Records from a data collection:
▬▬▬

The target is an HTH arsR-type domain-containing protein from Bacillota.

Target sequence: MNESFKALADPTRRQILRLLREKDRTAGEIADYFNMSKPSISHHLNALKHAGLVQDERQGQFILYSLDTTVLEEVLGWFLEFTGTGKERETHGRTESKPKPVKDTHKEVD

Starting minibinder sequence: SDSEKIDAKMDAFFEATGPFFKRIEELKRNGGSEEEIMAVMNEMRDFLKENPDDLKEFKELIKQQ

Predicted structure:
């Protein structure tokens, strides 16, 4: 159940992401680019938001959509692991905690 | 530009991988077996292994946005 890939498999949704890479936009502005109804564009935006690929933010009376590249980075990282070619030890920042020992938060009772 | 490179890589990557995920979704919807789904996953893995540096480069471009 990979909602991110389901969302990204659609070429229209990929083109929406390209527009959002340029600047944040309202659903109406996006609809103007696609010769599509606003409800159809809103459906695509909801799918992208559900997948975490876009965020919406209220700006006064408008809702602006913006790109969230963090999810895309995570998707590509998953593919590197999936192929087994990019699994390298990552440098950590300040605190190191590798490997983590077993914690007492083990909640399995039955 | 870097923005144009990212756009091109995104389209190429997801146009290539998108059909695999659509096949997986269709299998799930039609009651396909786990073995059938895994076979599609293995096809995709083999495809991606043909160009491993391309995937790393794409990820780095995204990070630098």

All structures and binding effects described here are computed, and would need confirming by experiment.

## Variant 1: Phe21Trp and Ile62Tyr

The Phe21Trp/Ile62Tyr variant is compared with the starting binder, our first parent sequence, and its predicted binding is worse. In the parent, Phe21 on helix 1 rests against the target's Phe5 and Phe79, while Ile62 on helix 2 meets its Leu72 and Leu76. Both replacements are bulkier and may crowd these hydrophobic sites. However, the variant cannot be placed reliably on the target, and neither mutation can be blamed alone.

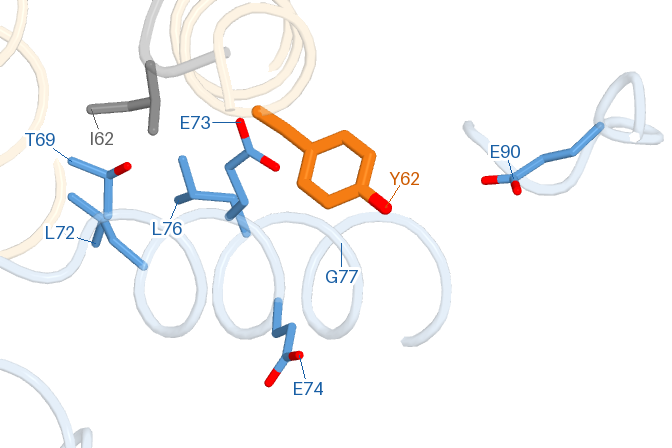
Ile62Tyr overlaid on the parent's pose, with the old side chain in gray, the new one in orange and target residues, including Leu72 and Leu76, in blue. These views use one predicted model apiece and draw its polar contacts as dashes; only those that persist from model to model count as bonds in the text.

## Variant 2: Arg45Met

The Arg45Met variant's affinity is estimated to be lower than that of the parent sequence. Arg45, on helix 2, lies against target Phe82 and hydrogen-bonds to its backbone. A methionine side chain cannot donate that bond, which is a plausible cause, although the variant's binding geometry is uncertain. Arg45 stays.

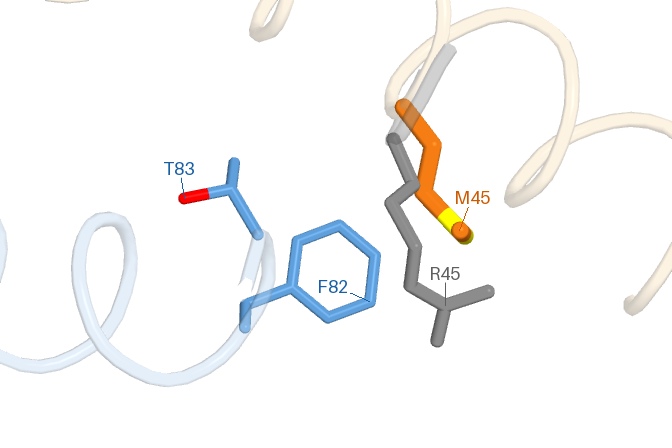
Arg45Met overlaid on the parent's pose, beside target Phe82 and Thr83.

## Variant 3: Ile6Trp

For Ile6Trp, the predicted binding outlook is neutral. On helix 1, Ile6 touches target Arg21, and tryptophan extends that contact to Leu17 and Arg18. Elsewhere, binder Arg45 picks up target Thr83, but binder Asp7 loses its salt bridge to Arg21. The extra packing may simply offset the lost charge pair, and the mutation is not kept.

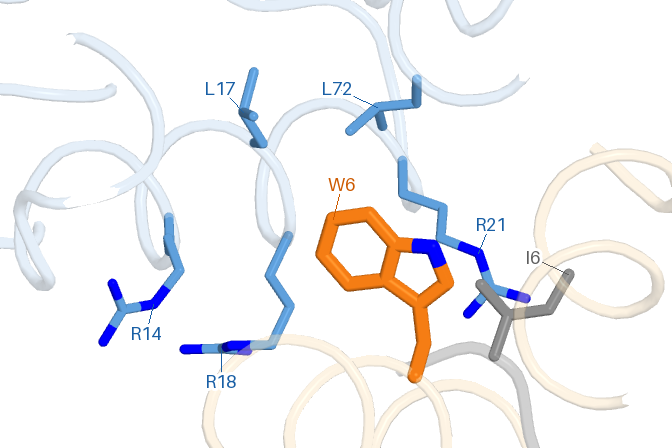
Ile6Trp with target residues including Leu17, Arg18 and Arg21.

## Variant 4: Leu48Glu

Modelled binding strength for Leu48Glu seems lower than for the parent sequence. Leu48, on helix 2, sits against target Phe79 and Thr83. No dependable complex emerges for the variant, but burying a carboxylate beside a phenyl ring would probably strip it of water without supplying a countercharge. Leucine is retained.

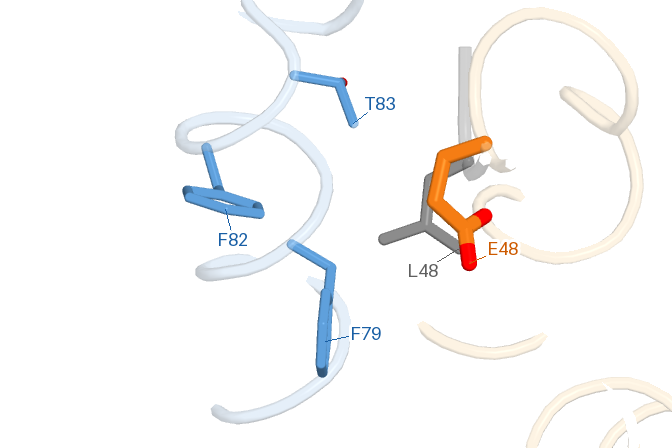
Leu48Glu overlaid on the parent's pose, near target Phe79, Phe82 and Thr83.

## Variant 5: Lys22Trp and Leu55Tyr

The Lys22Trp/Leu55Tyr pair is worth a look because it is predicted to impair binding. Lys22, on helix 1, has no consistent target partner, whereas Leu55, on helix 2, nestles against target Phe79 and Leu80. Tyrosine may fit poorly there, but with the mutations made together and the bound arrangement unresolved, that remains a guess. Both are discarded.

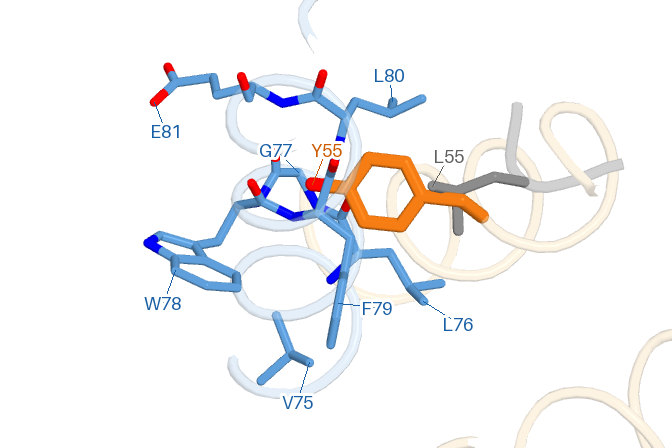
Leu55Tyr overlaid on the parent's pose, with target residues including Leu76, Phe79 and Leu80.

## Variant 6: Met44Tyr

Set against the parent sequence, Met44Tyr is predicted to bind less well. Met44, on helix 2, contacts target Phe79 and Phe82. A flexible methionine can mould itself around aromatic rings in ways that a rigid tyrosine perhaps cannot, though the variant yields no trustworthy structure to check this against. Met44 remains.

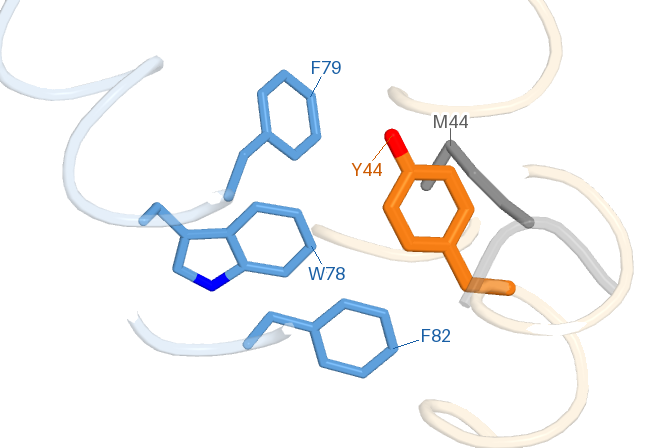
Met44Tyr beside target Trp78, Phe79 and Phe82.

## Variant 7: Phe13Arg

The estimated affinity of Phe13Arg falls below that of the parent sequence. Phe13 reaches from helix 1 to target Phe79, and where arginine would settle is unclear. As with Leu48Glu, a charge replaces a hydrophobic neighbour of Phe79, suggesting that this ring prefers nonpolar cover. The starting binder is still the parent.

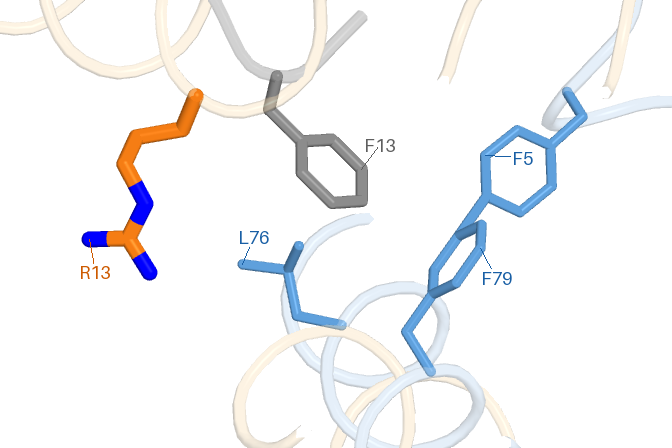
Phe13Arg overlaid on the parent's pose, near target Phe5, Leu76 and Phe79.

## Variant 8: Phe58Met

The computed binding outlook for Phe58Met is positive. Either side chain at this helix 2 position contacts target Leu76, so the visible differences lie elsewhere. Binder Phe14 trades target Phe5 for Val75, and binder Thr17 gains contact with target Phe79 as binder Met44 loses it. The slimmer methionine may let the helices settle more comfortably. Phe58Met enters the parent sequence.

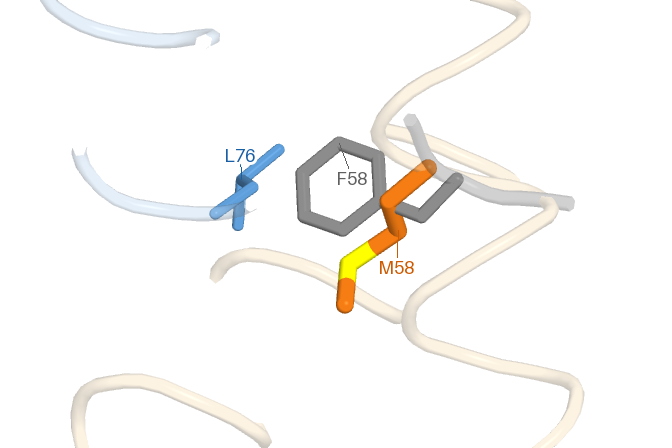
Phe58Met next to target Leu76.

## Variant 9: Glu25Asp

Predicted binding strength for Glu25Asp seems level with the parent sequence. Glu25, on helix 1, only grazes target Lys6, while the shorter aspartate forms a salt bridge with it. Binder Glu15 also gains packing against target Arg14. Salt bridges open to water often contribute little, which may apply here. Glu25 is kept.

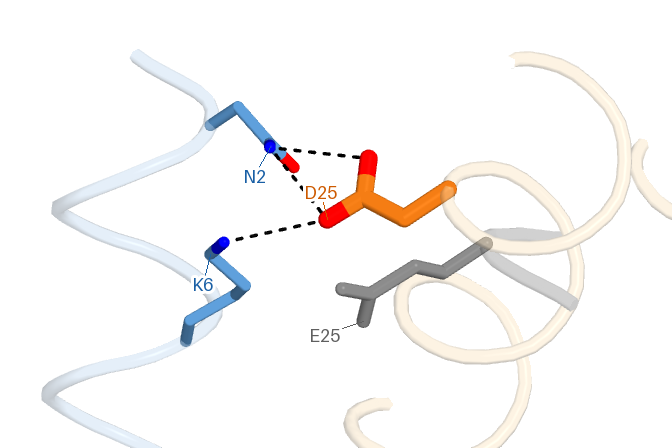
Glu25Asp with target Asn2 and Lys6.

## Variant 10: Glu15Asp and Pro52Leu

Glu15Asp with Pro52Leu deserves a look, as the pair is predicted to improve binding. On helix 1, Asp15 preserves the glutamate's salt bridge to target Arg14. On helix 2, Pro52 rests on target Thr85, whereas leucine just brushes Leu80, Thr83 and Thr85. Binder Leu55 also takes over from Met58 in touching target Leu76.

▬▬▬

DESCRIPTION OF THE TASK
Word for word, give the data above again, without any images.

TASK SOLUTION
The target is an HTH arsR-type domain-containing protein from Bacillota.

Target sequence: MNESFKALADPTRRQILRLLREKDRTAGEIADYFNMSKPSISHHLNALKHAGLVQDERQGQFILYSLDTTVLEEVLGWFLEFTGTGKERETHGRTESKPKPVKDTHKEVD

Starting minibinder sequence: SDSEKIDAKMDAFFEATGPFFKRIEELKRNGGSEEEIMAVMNEMRDFLKENPDDLKEFKELIKQQ

Predicted structure:
């Protein structure tokens, strides 16, 4: 159940992401680019938001959509692991905690 | 530009991988077996292994946005 890939498999949704890479936009502005109804564009935006690929933010009376590249980075990282070619030890920042020992938060009772 | 490179890589990557995920979704919807789904996953893995540096480069471009 990979909602991110389901969302990204659609070429229209990929083109929406390209527009959002340029600047944040309202659903109406996006609809103007696609010769599509606003409800159809809103459906695509909801799918992208559900997948975490876009965020919406209220700006006064408008809702602006913006790109969230963090999810895309995570998707590509998953593919590197999936192929087994990019699994390298990552440098950590300040605190190191590798490997983590077993914690007492083990909640399995039955 | 870097923005144009990212756009091109995104389209190429997801146009290539998108059909695999659509096949997986269709299998799930039609009651396909786990073995059938895994076979599609293995096809995709083999495809991606043909160009491993391309995937790393794409990820780095995204990070630098």

All structures and binding effects described here are computed, and would need confirming by experiment.

## Variant 1: Phe21Trp and Ile62Tyr

The Phe21Trp/Ile62Tyr variant is compared with the starting binder, our first parent sequence, and its predicted binding is worse. In the parent, Phe21 on helix 1 rests against the target's Phe5 and Phe79, while Ile62 on helix 2 meets its Leu72 and Leu76. Both replacements are bulkier and may crowd these hydrophobic sites. However, the variant cannot be placed reliably on the target, and neither mutation can be blamed alone.

Ile62Tyr overlaid on the parent's pose, with the old side chain in gray, the new one in orange and target residues, including Leu72 and Leu76, in blue. These views use one predicted model apiece and draw its polar contacts as dashes; only those that persist from model to model count as bonds in the text.

## Variant 2: Arg45Met

The Arg45Met variant's affinity is estimated to be lower than that of the parent sequence. Arg45, on helix 2, lies against target Phe82 and hydrogen-bonds to its backbone. A methionine side chain cannot donate that bond, which is a plausible cause, although the variant's binding geometry is uncertain. Arg45 stays.

Arg45Met overlaid on the parent's pose, beside target Phe82 and Thr83.

## Variant 3: Ile6Trp

For Ile6Trp, the predicted binding outlook is neutral. On helix 1, Ile6 touches target Arg21, and tryptophan extends that contact to Leu17 and Arg18. Elsewhere, binder Arg45 picks up target Thr83, but binder Asp7 loses its salt bridge to Arg21. The extra packing may simply offset the lost charge pair, and the mutation is not kept.

Ile6Trp with target residues including Leu17, Arg18 and Arg21.

## Variant 4: Leu48Glu

Modelled binding strength for Leu48Glu seems lower than for the parent sequence. Leu48, on helix 2, sits against target Phe79 and Thr83. No dependable complex emerges for the variant, but burying a carboxylate beside a phenyl ring would probably strip it of water without supplying a countercharge. Leucine is retained.

Leu48Glu overlaid on the parent's pose, near target Phe79, Phe82 and Thr83.

## Variant 5: Lys22Trp and Leu55Tyr

The Lys22Trp/Leu55Tyr pair is worth a look because it is predicted to impair binding. Lys22, on helix 1, has no consistent target partner, whereas Leu55, on helix 2, nestles against target Phe79 and Leu80. Tyrosine may fit poorly there, but with the mutations made together and the bound arrangement unresolved, that remains a guess. Both are discarded.

Leu55Tyr overlaid on the parent's pose, with target residues including Leu76, Phe79 and Leu80.

## Variant 6: Met44Tyr

Set against the parent sequence, Met44Tyr is predicted to bind less well. Met44, on helix 2, contacts target Phe79 and Phe82. A flexible methionine can mould itself around aromatic rings in ways that a rigid tyrosine perhaps cannot, though the variant yields no trustworthy structure to check this against. Met44 remains.

Met44Tyr beside target Trp78, Phe79 and Phe82.

## Variant 7: Phe13Arg

The estimated affinity of Phe13Arg falls below that of the parent sequence. Phe13 reaches from helix 1 to target Phe79, and where arginine would settle is unclear. As with Leu48Glu, a charge replaces a hydrophobic neighbour of Phe79, suggesting that this ring prefers nonpolar cover. The starting binder is still the parent.

Phe13Arg overlaid on the parent's pose, near target Phe5, Leu76 and Phe79.

## Variant 8: Phe58Met

The computed binding outlook for Phe58Met is positive. Either side chain at this helix 2 position contacts target Leu76, so the visible differences lie elsewhere. Binder Phe14 trades target Phe5 for Val75, and binder Thr17 gains contact with target Phe79 as binder Met44 loses it. The slimmer methionine may let the helices settle more comfortably. Phe58Met enters the parent sequence.

Phe58Met next to target Leu76.

## Variant 9: Glu25Asp

Predicted binding strength for Glu25Asp seems level with the parent sequence. Glu25, on helix 1, only grazes target Lys6, while the shorter aspartate forms a salt bridge with it. Binder Glu15 also gains packing against target Arg14. Salt bridges open to water often contribute little, which may apply here. Glu25 is kept.

Glu25Asp with target Asn2 and Lys6.

## Variant 10: Glu15Asp and Pro52Leu

Glu15Asp with Pro52Leu deserves a look, as the pair is predicted to improve binding. On helix 1, Asp15 preserves the glutamate's salt bridge to target Arg14. On helix 2, Pro52 rests on target Thr85, whereas leucine just brushes Leu80, Thr83 and Thr85. Binder Leu55 also takes over from Met58 in touching target Leu76.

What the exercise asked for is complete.